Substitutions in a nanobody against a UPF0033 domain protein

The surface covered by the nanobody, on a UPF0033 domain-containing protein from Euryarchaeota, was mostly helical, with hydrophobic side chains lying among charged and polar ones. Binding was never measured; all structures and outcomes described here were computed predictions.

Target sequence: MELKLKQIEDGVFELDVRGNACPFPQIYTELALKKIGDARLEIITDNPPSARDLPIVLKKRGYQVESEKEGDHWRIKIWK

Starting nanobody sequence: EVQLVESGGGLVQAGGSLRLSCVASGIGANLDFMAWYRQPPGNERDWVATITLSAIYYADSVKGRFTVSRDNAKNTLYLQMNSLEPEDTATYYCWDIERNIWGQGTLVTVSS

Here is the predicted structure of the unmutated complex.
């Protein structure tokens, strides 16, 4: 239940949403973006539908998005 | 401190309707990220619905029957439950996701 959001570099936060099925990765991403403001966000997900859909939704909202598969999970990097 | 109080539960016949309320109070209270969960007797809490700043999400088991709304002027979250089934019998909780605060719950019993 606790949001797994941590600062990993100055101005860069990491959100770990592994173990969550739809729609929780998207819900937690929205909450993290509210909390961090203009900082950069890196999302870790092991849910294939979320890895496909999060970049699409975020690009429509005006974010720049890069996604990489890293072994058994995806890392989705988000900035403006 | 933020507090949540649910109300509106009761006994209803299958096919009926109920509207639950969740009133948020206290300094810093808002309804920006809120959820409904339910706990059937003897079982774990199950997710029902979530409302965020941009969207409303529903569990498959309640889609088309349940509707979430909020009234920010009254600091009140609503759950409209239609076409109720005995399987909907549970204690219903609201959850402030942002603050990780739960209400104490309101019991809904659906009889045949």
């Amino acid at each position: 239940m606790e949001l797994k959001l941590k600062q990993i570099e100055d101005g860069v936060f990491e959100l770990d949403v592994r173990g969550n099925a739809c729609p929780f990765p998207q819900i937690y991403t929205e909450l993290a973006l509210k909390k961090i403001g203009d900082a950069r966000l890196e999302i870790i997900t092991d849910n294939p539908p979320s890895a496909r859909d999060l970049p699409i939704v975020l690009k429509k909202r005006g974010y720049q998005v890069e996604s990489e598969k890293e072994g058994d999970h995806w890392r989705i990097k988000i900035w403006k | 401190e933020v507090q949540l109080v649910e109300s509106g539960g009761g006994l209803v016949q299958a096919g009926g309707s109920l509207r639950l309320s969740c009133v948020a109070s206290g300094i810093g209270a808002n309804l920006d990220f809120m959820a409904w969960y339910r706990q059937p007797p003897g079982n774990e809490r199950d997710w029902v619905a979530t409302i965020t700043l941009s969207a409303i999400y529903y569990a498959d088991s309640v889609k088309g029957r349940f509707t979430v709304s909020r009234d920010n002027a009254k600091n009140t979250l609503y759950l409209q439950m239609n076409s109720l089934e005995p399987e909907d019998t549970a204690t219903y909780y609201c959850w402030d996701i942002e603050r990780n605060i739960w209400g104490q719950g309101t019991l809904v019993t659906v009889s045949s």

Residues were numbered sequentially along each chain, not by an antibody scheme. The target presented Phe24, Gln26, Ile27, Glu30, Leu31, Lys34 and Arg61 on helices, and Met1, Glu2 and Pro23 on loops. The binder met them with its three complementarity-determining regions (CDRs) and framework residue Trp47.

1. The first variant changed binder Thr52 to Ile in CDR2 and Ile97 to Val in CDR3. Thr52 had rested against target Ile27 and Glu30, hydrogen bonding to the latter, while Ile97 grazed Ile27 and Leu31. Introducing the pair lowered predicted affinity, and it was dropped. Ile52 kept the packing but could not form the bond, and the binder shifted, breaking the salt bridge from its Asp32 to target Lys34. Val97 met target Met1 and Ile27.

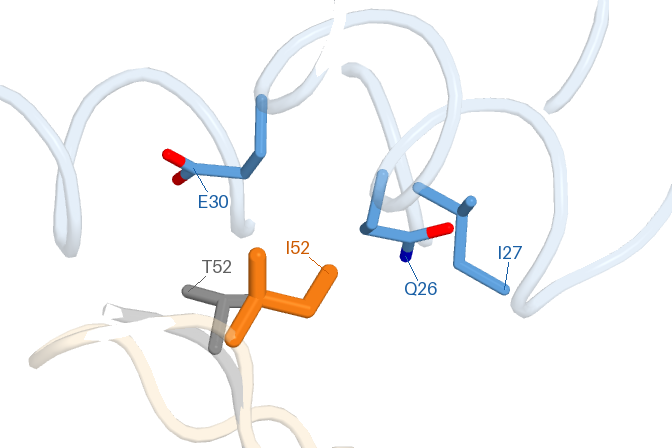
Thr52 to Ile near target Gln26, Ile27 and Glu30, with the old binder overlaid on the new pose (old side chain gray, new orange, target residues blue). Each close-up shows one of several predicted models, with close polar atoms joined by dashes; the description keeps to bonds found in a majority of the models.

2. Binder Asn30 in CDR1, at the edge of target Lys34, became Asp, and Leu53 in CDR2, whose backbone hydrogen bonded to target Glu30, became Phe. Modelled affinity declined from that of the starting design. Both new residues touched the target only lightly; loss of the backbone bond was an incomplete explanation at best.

What is expected
Word for word, repeat the material above and drop the pictures.

Answer
Substitutions in a nanobody against a UPF0033 domain protein

The surface covered by the nanobody, on a UPF0033 domain-containing protein from Euryarchaeota, was mostly helical, with hydrophobic side chains lying among charged and polar ones. Binding was never measured; all structures and outcomes described here were computed predictions.

Target sequence: MELKLKQIEDGVFELDVRGNACPFPQIYTELALKKIGDARLEIITDNPPSARDLPIVLKKRGYQVESEKEGDHWRIKIWK

Starting nanobody sequence: EVQLVESGGGLVQAGGSLRLSCVASGIGANLDFMAWYRQPPGNERDWVATITLSAIYYADSVKGRFTVSRDNAKNTLYLQMNSLEPEDTATYYCWDIERNIWGQGTLVTVSS

Here is the predicted structure of the unmutated complex.
């Protein structure tokens, strides 16, 4: 239940949403973006539908998005 | 401190309707990220619905029957439950996701 959001570099936060099925990765991403403001966000997900859909939704909202598969999970990097 | 109080539960016949309320109070209270969960007797809490700043999400088991709304002027979250089934019998909780605060719950019993 606790949001797994941590600062990993100055101005860069990491959100770990592994173990969550739809729609929780998207819900937690929205909450993290509210909390961090203009900082950069890196999302870790092991849910294939979320890895496909999060970049699409975020690009429509005006974010720049890069996604990489890293072994058994995806890392989705988000900035403006 | 933020507090949540649910109300509106009761006994209803299958096919009926109920509207639950969740009133948020206290300094810093808002309804920006809120959820409904339910706990059937003897079982774990199950997710029902979530409302965020941009969207409303529903569990498959309640889609088309349940509707979430909020009234920010009254600091009140609503759950409209239609076409109720005995399987909907549970204690219903609201959850402030942002603050990780739960209400104490309101019991809904659906009889045949």
């Amino acid at each position: 239940m606790e949001l797994k959001l941590k600062q990993i570099e100055d101005g860069v936060f990491e959100l770990d949403v592994r173990g969550n099925a739809c729609p929780f990765p998207q819900i937690y991403t929205e909450l993290a973006l509210k909390k961090i403001g203009d900082a950069r966000l890196e999302i870790i997900t092991d849910n294939p539908p979320s890895a496909r859909d999060l970049p699409i939704v975020l690009k429509k909202r005006g974010y720049q998005v890069e996604s990489e598969k890293e072994g058994d999970h995806w890392r989705i990097k988000i900035w403006k | 401190e933020v507090q949540l109080v649910e109300s509106g539960g009761g006994l209803v016949q299958a096919g009926g309707s109920l509207r639950l309320s969740c009133v948020a109070s206290g300094i810093g209270a808002n309804l920006d990220f809120m959820a409904w969960y339910r706990q059937p007797p003897g079982n774990e809490r199950d997710w029902v619905a979530t409302i965020t700043l941009s969207a409303i999400y529903y569990a498959d088991s309640v889609k088309g029957r349940f509707t979430v709304s909020r009234d920010n002027a009254k600091n009140t979250l609503y759950l409209q439950m239609n076409s109720l089934e005995p399987e909907d019998t549970a204690t219903y909780y609201c959850w402030d996701i942002e603050r990780n605060i739960w209400g104490q719950g309101t019991l809904v019993t659906v009889s045949s």

Residues were numbered sequentially along each chain, not by an antibody scheme. The target presented Phe24, Gln26, Ile27, Glu30, Leu31, Lys34 and Arg61 on helices, and Met1, Glu2 and Pro23 on loops. The binder met them with its three complementarity-determining regions (CDRs) and framework residue Trp47.

1. The first variant changed binder Thr52 to Ile in CDR2 and Ile97 to Val in CDR3. Thr52 had rested against target Ile27 and Glu30, hydrogen bonding to the latter, while Ile97 grazed Ile27 and Leu31. Introducing the pair lowered predicted affinity, and it was dropped. Ile52 kept the packing but could not form the bond, and the binder shifted, breaking the salt bridge from its Asp32 to target Lys34. Val97 met target Met1 and Ile27.

Thr52 to Ile near target Gln26, Ile27 and Glu30, with the old binder overlaid on the new pose (old side chain gray, new orange, target residues blue). Each close-up shows one of several predicted models, with close polar atoms joined by dashes; the description keeps to bonds found in a majority of the models.

2. Binder Asn30 in CDR1, at the edge of target Lys34, became Asp, and Leu53 in CDR2, whose backbone hydrogen bonded to target Glu30, became Phe. Modelled affinity declined from that of the starting design. Both new residues touched the target only lightly; loss of the backbone bond was an incomplete explanation at best.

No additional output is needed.